Other tales have characters take the hero or heroine's place without claiming to be the original. This may stem from an enchantment whose conditions the hero or heroine has broken, as in "East of the Sun and West of the Moon", or because the lover has been enchanted into forgetting the hero or heroine, as in "The Master Maid", or merely from the belief that the true hero or heroine is dead or lost, as in "Maid Maleen".

In many such tales with "true brides" and "false brides", such as "East of the Sun and West of the Moon", the true bride must bribe her way to the hero for three nights, where the false bride is holding him captive; the first two nights, the false bride drugs the hero, but her pleas are heard by someone else, who warns him. The false bride fails the test when the heroine, not plagued with greed, refuses to trade the bride for gold or treasure; the false bride's greed draws her to agree, and so loses the bridegroom. Another test is to determine which bride can carry out a domestic task to perfection; this, also, is found in "East of the Sun and West of the Moon", where the heroine can wash the shirt that neither the false bride nor her mother can.

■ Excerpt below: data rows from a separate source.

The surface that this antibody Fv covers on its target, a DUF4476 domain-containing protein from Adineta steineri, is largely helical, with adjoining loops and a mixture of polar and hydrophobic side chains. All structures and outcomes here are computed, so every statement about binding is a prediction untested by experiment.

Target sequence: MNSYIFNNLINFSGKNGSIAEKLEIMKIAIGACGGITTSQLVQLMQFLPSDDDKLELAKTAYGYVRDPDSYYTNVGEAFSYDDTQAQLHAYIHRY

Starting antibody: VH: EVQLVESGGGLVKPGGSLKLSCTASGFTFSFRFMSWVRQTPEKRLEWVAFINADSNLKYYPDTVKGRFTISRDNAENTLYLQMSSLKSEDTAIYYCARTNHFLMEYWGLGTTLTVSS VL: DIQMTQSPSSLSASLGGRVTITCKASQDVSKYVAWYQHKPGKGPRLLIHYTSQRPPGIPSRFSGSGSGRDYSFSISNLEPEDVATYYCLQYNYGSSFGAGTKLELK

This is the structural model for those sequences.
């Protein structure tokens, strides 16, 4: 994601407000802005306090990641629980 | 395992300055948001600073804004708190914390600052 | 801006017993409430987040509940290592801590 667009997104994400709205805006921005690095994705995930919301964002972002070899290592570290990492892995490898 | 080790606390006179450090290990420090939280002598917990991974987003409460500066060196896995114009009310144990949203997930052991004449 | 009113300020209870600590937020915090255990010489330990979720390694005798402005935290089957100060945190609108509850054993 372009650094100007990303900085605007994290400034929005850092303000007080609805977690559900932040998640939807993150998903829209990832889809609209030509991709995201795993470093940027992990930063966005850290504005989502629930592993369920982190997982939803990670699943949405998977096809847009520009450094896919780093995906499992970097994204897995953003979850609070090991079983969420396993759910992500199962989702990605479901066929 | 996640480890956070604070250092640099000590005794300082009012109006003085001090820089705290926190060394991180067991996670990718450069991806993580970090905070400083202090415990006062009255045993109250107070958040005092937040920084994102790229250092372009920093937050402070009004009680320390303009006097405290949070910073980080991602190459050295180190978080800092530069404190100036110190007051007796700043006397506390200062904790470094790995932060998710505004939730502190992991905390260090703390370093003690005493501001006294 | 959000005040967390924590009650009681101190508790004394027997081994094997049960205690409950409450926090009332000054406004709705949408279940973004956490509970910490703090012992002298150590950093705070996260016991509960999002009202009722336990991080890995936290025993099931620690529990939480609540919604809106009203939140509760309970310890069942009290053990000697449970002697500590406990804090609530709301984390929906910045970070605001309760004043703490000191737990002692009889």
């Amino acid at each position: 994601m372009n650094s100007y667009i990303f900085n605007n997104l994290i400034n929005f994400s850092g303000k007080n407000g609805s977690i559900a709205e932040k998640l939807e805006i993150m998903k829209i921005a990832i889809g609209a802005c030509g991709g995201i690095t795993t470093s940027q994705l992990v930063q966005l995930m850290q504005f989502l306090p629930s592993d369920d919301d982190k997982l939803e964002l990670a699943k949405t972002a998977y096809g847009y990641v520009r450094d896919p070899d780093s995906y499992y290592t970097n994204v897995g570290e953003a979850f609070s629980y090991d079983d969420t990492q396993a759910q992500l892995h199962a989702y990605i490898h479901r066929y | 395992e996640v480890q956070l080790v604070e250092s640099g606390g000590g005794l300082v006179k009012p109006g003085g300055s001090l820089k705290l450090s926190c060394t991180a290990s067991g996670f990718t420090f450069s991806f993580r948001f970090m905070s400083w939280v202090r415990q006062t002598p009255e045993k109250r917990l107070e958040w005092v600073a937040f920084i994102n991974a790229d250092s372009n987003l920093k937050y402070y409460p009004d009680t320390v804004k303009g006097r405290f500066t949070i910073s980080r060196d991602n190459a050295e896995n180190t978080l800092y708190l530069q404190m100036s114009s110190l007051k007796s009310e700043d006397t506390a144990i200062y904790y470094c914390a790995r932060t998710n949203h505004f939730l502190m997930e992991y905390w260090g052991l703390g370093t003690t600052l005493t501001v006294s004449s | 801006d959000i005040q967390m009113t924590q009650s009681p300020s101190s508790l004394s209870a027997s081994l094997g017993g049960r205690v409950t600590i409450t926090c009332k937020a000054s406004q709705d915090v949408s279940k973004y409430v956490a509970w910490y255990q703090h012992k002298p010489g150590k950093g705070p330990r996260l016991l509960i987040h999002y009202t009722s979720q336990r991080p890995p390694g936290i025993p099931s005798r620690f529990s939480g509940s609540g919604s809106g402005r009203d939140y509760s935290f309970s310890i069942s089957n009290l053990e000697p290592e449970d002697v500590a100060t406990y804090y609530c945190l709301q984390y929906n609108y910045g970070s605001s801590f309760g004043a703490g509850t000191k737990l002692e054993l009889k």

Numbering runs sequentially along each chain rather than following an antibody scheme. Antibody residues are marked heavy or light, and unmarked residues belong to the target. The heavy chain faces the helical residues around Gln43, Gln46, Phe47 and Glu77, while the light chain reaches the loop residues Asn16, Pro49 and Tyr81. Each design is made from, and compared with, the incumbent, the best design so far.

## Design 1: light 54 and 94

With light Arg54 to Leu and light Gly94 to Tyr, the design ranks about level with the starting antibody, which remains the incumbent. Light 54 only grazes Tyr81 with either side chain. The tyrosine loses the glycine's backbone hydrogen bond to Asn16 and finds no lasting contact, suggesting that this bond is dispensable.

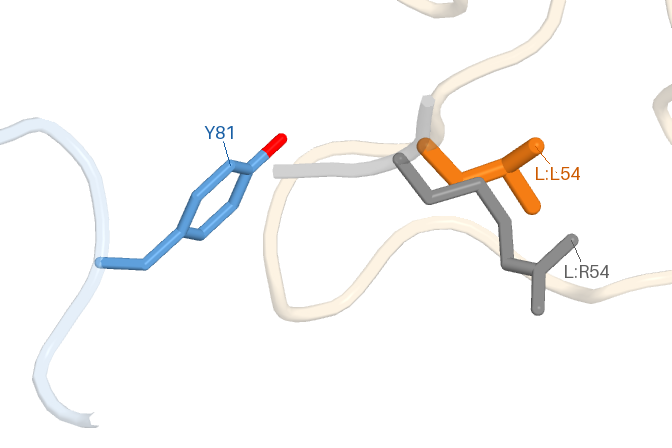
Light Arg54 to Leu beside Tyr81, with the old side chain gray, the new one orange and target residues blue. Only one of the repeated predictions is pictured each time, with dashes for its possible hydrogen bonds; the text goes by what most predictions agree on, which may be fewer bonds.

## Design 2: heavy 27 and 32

The false bride is sometimes a usurping servant, as in "The Goose Girl", "The Sleeping Prince" or "The Love for Three Oranges", but overwhelmingly the substituted bride is the sister or stepsister of the true bride. The substitution is an integral part of Aarne-Thompson type 403A, The Black and the White Bride, including such fairy tales as "The White and the Black Bride" and "Bushy Bride"; this often opens with an episode of "The Kind and the Unkind Girls" (Aarne-Thompson type 480) where the girls' character is revealed. Other tales including this are "Brother and Sister" and "The Wonderful Birch".

Hans Christian Andersen's literary tale "The Little Mermaid" makes a variation not usually found in more traditional fairytales. The Temple Girl fits the above prototype, since she gets the credit (which actually belongs to the Mermaid) for saving the Prince's life and wins his love. But unlike in the above-mentioned examples, nobody knows of the Mermaid's role in the rescue (not even the Temple Girl herself, who genuinely thinks that she saved him), and there is no last-moment reprieve: she does get to marry the Prince, and additionally, as the Princess of a neighboring kingdom, she had been chosen as the Prince's bride by their parents. The Mermaid is given the chance to kill the Prince to recover her Mermaid body, but she refuses to do so and, after dying of a tragic noble sacrifice, she gets a different reward: the chance to gain a soul, and therefore immortality.

False heroes in film are common. An example includes the 1980 South African blockbuster film The Gods Must Be Crazy where the protagonist Andrew Steyn saves a group of schoolchildren from some rebels. Steyn's rival Jack Hind acts as if he did the deed in front of both men's love interest Kate Thompson.